Playing Music Slows Vista Network Performance?
An anonymous reader writes "Over the months since Vista's release, there has been no doubt about the reduced level of network performance experienced compared to Windows XP. However, some users over at the 2CPU forums have discovered an unexplained connection with audio playback resulting in a cap at approximately 5%-10% of total network throughput. Whenever any audio is being sent to a sound card (even, several users report, while paused), network performance is instantly reduced. As soon as the audio is stopped, the throughput begins to climb to its expected speed. It's a tough one for users — what do you pick, sound or speed? So much for multi-tasking."
I've never noticed a drop in network speed when playing audio. Nor does Vista crash on me. Nor have I had any driver issues.
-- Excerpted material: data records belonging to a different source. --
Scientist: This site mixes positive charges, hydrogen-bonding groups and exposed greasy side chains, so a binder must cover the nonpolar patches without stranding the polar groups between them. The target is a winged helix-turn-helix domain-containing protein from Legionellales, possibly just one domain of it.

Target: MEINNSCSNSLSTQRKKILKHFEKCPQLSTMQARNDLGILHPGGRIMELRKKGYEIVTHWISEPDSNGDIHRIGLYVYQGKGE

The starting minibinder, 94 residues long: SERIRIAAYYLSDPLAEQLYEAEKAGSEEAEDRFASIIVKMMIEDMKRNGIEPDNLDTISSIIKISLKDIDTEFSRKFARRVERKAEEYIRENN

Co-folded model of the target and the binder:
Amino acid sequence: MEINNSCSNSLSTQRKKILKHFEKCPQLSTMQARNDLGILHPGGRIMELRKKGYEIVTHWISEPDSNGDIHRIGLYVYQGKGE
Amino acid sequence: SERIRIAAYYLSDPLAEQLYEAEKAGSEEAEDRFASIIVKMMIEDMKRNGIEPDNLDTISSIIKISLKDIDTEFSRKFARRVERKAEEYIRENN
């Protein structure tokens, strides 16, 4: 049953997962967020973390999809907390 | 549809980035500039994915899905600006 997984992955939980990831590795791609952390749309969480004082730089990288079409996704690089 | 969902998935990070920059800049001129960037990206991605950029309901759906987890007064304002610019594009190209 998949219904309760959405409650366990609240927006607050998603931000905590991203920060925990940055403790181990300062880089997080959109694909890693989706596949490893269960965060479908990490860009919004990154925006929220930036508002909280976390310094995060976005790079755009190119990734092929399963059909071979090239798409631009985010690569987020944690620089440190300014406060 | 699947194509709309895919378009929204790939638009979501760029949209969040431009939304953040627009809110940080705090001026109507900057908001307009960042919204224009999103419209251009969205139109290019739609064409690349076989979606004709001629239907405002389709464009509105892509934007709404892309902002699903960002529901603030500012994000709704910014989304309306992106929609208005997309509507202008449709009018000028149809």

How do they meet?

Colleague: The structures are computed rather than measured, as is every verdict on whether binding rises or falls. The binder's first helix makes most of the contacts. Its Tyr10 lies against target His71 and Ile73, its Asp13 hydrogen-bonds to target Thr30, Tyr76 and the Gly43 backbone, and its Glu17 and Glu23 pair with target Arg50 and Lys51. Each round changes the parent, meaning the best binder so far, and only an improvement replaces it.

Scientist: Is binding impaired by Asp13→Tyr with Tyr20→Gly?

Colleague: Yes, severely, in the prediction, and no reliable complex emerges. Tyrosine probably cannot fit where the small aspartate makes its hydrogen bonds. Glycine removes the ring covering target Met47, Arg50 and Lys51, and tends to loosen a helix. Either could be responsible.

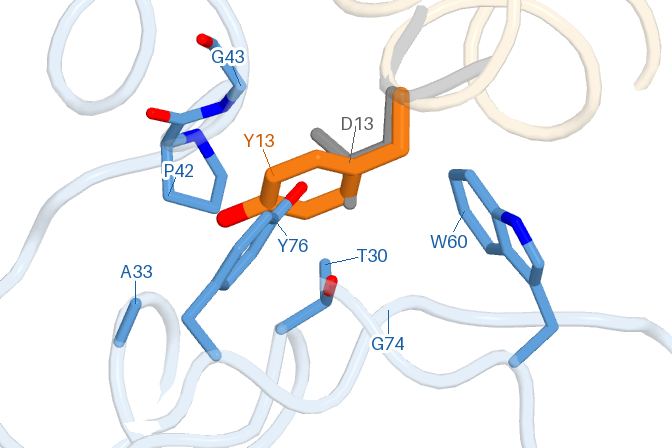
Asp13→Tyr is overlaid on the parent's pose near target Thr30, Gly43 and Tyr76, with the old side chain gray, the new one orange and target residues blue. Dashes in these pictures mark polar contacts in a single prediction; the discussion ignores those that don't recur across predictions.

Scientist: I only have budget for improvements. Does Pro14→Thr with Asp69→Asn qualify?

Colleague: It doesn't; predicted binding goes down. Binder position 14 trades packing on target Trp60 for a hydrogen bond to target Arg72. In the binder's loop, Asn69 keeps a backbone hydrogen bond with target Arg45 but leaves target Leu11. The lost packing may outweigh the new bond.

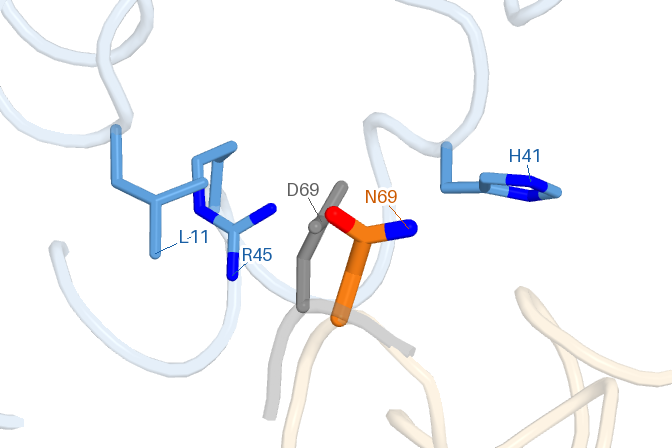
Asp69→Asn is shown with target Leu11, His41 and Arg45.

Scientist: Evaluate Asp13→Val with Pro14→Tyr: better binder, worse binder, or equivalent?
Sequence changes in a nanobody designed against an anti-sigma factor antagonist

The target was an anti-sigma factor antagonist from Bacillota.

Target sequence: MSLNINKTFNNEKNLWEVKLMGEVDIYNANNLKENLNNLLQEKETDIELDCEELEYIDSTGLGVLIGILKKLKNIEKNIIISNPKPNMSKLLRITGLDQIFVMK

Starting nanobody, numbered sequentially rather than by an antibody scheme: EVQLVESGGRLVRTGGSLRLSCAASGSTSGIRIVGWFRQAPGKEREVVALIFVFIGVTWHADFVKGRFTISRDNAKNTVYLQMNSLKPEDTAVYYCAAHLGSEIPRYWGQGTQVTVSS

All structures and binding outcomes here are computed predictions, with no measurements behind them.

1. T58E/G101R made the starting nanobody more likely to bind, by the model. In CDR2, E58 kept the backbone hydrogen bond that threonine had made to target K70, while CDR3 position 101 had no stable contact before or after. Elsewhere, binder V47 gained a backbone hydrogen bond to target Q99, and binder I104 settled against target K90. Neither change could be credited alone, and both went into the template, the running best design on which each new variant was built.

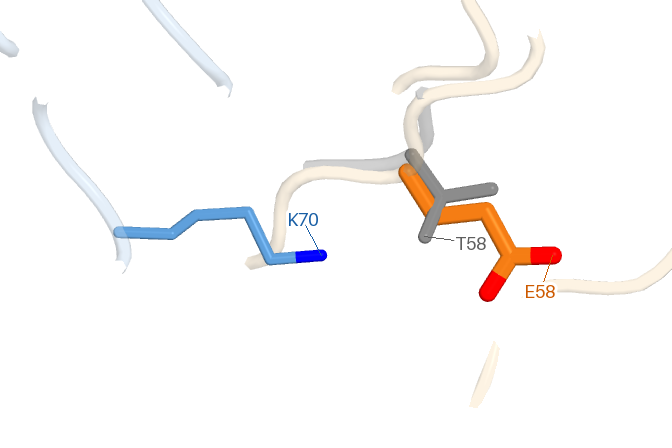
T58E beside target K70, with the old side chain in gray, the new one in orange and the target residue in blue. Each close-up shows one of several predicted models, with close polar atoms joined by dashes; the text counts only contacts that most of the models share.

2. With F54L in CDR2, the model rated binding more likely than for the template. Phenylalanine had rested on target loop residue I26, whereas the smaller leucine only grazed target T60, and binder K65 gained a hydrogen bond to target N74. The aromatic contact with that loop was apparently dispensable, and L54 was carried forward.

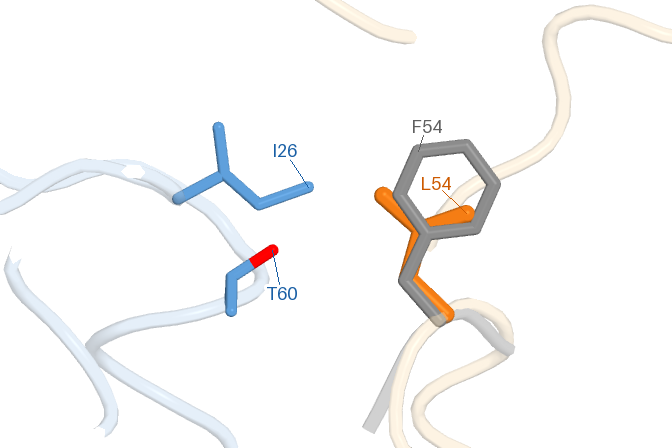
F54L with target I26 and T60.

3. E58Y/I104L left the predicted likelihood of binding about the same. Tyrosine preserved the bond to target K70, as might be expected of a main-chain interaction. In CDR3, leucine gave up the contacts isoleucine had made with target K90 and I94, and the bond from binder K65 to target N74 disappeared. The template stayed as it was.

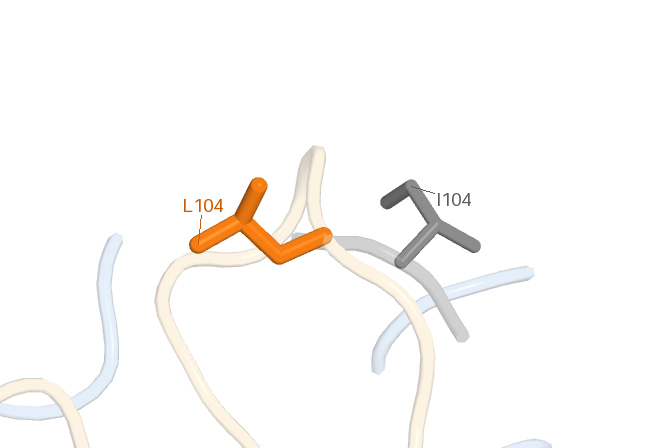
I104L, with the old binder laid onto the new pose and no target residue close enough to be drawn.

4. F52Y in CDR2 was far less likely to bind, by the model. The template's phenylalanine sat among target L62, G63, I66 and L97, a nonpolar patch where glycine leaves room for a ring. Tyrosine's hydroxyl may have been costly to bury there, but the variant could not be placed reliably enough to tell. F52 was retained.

My Vista experience has been wonderful and painless, and from talking to other people, it seems like that's the case nine times out of ten. Of course there are bugs -- when you write an operating system taking several billion possible computer configurations into account, at some point something's not going to line up. That doesn't make the operating system worthless. And trust me, in all my years of running Windows, 3.0 to Vista, I've never come as close to throwing my computer out the window as I have trying to maintain any Linux distribution.
Vista's not perfect, but I'd still gladly choose it over any OS that forces me to compile things myself to get things working properly or buy an entirely new set of hardware just to run it.